The problem: Start at the line in the entries below that contains "Designing a helical", stop at the line that contains "The two are", and output exactly the lines in that span, both ends included.

Extracted data entries:
------------------------

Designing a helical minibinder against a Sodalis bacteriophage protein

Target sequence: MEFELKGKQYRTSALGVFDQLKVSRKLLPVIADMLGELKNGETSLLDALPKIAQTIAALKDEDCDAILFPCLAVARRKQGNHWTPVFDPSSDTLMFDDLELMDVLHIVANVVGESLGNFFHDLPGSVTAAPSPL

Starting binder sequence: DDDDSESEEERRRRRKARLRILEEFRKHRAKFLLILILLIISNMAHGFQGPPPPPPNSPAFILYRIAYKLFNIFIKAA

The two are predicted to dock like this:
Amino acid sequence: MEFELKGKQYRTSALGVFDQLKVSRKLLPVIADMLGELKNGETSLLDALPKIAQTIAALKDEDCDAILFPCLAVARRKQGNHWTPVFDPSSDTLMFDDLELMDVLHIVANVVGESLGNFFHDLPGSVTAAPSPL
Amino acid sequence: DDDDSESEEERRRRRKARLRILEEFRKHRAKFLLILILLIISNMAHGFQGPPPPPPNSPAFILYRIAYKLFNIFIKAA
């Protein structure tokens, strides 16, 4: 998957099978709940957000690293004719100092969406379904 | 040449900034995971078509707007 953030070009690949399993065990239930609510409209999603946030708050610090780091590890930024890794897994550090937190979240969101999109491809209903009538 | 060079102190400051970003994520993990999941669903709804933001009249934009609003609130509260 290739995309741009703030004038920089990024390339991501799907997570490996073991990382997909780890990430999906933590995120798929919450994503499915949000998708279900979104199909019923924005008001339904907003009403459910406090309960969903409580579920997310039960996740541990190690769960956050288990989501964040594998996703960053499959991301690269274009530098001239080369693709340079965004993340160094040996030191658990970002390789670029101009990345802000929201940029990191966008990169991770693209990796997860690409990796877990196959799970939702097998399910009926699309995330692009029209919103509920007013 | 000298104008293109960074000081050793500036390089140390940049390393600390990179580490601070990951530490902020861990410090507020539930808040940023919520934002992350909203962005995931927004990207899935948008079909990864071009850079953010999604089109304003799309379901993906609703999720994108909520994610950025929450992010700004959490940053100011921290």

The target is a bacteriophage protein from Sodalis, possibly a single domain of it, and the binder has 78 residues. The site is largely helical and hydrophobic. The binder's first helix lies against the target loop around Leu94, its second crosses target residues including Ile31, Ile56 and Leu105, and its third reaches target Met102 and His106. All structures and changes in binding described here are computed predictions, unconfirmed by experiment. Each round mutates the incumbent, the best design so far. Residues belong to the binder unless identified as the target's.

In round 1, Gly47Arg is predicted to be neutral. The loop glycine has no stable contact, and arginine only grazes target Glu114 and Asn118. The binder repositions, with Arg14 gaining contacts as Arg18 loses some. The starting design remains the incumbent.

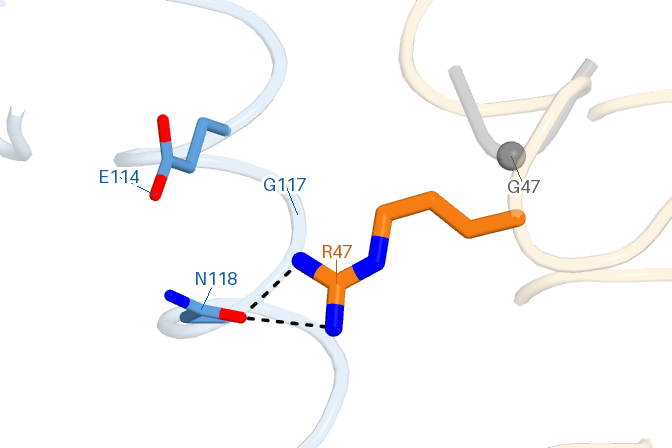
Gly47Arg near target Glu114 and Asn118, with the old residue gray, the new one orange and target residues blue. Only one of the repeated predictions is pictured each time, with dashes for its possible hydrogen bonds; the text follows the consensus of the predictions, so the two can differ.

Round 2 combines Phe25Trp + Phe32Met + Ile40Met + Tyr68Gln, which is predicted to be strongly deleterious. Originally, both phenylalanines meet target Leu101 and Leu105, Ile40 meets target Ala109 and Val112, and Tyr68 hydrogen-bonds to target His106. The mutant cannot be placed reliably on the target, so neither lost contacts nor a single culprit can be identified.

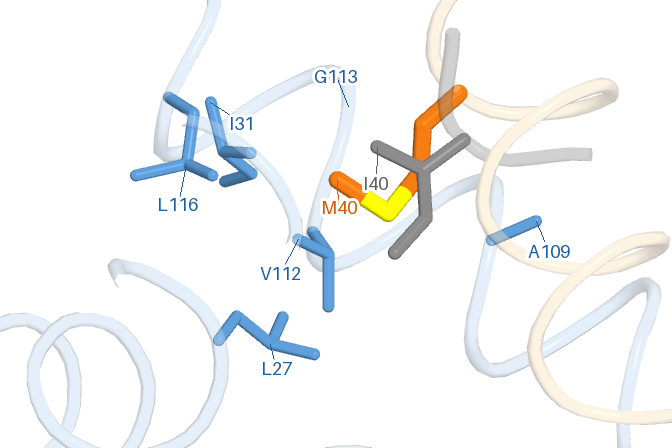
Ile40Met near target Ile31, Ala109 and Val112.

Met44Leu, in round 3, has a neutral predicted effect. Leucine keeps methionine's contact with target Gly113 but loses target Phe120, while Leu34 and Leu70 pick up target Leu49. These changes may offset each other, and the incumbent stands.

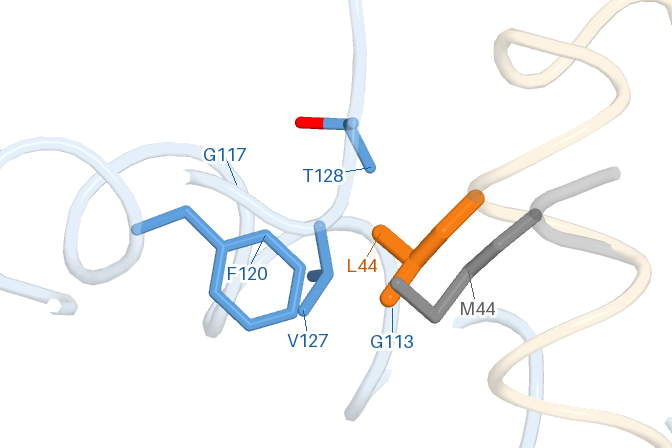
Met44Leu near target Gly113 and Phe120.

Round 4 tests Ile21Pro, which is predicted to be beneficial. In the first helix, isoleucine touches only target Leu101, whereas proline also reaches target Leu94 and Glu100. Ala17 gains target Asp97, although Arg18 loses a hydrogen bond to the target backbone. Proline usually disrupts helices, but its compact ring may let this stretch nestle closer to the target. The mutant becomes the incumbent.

------------------------

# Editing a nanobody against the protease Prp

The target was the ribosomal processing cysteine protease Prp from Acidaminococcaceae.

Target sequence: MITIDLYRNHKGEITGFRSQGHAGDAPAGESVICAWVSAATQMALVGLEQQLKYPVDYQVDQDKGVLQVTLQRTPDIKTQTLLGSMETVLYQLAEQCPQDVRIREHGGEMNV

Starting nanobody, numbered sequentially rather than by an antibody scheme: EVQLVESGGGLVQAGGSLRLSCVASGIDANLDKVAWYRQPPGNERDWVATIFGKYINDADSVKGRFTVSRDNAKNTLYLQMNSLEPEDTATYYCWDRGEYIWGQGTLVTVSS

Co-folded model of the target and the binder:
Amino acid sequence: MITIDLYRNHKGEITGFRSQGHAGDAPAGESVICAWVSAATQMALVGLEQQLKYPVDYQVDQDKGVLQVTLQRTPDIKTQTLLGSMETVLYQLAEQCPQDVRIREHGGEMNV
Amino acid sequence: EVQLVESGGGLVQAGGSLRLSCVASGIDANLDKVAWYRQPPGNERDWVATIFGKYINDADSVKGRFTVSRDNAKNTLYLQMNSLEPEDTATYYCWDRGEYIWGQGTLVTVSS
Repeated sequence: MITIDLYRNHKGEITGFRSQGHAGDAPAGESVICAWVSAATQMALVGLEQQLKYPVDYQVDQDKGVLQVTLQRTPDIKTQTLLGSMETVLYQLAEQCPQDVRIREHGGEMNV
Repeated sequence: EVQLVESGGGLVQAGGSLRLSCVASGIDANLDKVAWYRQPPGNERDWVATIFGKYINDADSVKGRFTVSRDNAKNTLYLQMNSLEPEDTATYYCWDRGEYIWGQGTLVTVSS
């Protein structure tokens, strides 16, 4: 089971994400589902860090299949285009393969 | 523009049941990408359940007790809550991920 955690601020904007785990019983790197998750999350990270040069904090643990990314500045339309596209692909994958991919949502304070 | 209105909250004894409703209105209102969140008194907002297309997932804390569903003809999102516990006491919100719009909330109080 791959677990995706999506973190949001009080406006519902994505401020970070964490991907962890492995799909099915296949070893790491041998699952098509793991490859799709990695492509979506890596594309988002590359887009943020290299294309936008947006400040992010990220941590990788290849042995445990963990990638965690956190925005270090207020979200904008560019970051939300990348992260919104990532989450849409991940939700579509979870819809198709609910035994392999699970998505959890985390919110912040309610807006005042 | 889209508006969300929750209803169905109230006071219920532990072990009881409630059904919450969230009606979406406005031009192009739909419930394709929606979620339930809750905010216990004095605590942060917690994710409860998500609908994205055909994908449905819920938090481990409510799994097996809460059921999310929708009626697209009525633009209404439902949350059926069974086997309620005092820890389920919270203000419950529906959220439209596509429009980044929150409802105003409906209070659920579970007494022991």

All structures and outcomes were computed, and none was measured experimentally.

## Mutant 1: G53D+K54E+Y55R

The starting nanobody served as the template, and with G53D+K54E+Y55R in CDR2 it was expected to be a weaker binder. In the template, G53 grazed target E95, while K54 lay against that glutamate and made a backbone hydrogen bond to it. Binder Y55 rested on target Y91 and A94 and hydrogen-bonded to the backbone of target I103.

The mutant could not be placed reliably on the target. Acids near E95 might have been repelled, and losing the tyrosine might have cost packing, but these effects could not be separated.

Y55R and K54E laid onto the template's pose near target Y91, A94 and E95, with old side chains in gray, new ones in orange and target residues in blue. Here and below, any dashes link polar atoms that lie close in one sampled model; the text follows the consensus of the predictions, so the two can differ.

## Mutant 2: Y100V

------------------------

Exercise response:
Designing a helical minibinder against a Sodalis bacteriophage protein

Target sequence: MEFELKGKQYRTSALGVFDQLKVSRKLLPVIADMLGELKNGETSLLDALPKIAQTIAALKDEDCDAILFPCLAVARRKQGNHWTPVFDPSSDTLMFDDLELMDVLHIVANVVGESLGNFFHDLPGSVTAAPSPL

Starting binder sequence: DDDDSESEEERRRRRKARLRILEEFRKHRAKFLLILILLIISNMAHGFQGPPPPPPNSPAFILYRIAYKLFNIFIKAA

The two are predicted to dock like this:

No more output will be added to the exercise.